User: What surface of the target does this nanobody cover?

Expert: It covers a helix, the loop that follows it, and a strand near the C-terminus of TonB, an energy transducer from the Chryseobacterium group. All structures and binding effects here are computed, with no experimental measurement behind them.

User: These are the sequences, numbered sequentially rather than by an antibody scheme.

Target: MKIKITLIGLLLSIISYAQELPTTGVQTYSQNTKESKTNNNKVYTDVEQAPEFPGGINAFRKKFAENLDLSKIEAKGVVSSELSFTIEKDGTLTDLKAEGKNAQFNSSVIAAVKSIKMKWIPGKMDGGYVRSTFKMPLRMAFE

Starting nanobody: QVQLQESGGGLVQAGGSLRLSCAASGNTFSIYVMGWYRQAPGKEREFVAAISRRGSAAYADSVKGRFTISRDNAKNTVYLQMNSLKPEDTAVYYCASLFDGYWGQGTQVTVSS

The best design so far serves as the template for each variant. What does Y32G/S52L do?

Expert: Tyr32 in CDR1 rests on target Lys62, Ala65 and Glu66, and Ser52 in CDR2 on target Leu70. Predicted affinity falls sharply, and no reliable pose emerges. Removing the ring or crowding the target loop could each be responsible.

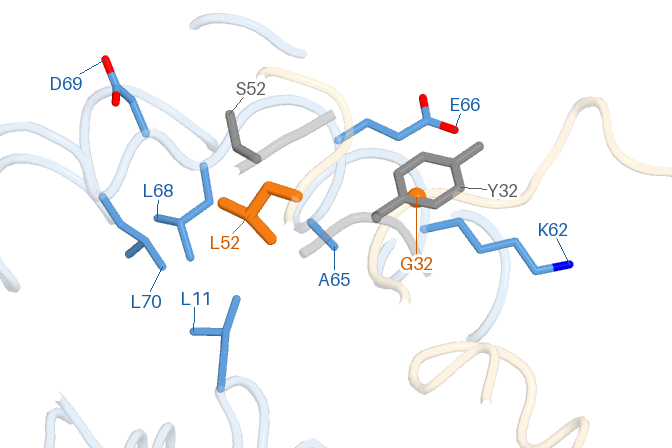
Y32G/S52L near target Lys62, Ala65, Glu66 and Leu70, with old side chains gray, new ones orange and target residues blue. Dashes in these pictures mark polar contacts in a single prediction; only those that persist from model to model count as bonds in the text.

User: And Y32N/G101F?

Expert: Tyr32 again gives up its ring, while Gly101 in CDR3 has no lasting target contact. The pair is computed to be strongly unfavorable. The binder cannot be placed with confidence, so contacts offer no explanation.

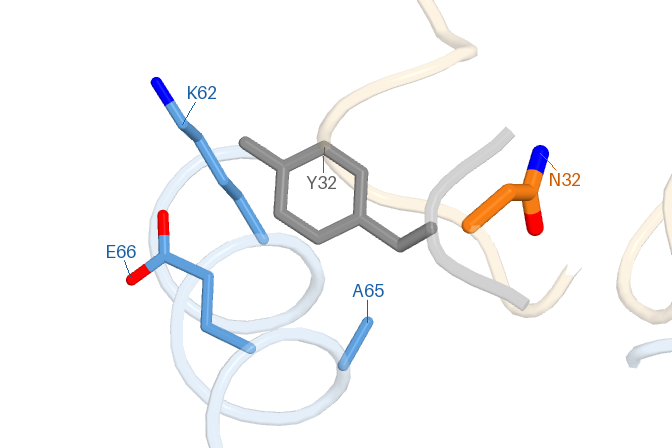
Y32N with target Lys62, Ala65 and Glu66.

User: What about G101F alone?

Assignment
Repeat the data word for word, starting at its first line and stopping after the line that contains "Expert: It covers".

Reply to the task
User: What surface of the target does this nanobody cover?

Expert: It covers a helix, the loop that follows it, and a strand near the C-terminus of TonB, an energy transducer from the Chryseobacterium group. All structures and binding effects here are computed, with no experimental measurement behind them.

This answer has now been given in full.